Applejack just rolled her eyes turning her attention back to Celestia for a moment with a clear message, Seriously?

“I think the term you are looking for Lady Applejack is; Celestia help me?” Celestia tittered upon seeing the mare’s face. “Anyway, congratulations to the both of you again on your wedding and your future lives together with your foals. Now, I hate to cut our conversation short but I must get Chrysalis here to Tartarus before her love high wears off and then I need to have a long talk with Twilight about the whole accidental ascension thing. Please though keep me informed of any developments via letter,” Celestia added, her voice taking on a much more sincere tone as she opened a portal to Tartarus.

“Will do Princess, will do,” Applejack replied with a smile as their benevolent ruler disappeared from view.

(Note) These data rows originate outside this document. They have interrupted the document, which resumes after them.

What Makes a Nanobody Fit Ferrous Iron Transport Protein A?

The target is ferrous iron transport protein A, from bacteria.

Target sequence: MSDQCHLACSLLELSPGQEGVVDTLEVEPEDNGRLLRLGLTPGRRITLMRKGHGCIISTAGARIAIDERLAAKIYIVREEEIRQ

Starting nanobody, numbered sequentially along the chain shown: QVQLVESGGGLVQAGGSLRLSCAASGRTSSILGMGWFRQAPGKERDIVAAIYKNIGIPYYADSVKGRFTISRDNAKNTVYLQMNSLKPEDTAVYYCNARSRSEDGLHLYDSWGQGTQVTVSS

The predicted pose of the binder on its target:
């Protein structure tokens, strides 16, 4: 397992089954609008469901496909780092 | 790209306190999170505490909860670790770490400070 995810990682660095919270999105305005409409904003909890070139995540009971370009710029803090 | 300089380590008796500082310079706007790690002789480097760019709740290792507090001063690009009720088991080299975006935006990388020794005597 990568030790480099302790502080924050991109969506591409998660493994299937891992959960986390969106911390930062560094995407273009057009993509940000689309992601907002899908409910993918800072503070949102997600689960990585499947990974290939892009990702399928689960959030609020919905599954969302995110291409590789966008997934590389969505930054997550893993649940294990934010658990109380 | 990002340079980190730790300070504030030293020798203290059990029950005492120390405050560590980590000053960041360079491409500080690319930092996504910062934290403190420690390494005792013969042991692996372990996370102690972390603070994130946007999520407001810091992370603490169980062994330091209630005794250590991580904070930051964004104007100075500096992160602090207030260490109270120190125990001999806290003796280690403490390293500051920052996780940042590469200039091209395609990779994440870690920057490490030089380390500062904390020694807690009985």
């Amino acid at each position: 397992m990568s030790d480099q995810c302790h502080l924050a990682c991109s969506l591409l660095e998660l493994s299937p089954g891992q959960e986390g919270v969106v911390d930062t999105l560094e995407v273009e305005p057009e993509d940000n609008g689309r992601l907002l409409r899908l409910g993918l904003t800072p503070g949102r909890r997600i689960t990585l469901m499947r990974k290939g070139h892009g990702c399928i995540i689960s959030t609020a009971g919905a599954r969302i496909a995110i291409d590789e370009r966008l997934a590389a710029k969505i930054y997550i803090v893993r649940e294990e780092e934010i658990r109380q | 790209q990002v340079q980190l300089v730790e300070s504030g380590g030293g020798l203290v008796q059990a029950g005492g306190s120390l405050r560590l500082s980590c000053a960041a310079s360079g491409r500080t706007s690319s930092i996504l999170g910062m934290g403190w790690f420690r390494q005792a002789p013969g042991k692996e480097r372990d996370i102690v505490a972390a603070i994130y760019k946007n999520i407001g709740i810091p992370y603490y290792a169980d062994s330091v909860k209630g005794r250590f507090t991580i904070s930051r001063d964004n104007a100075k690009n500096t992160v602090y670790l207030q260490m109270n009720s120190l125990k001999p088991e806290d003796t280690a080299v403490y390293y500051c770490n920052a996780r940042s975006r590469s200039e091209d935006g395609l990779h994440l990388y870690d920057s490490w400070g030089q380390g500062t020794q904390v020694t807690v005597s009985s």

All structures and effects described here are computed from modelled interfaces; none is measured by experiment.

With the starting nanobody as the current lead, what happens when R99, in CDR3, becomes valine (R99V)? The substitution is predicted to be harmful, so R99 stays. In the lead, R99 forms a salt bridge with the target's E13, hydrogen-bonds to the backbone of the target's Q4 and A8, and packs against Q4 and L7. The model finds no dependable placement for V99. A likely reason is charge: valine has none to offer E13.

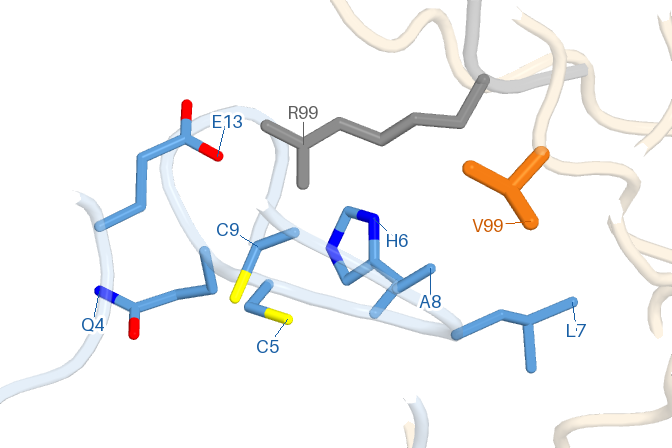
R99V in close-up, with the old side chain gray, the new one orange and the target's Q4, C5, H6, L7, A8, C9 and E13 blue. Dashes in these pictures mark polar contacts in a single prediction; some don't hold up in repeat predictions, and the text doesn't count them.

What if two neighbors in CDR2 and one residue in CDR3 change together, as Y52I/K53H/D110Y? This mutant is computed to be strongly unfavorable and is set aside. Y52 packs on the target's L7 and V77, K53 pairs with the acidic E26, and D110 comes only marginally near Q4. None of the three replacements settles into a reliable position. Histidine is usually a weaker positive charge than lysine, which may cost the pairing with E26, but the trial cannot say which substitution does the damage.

As she stood there watching the dying embers of yet another perfect day on Sweet Apple Acres with her precious Rainbow, her newly acquired wife unsurprisingly just had to go and spoil it.

“So, seeing as it is our wedding night, want to try for some of the mare records in that new book of yours?” Rainbow said with a wicked grin behind her before placing a slow, seductive kiss on her cheek.

Luna, slowly getting over the shock of her sister seemingly back to normal once more, immediately drop to the floor laughing uncontrollably as Applejack’s face, which had slowly been losing its red tinge of embarrassment, went redder than ever.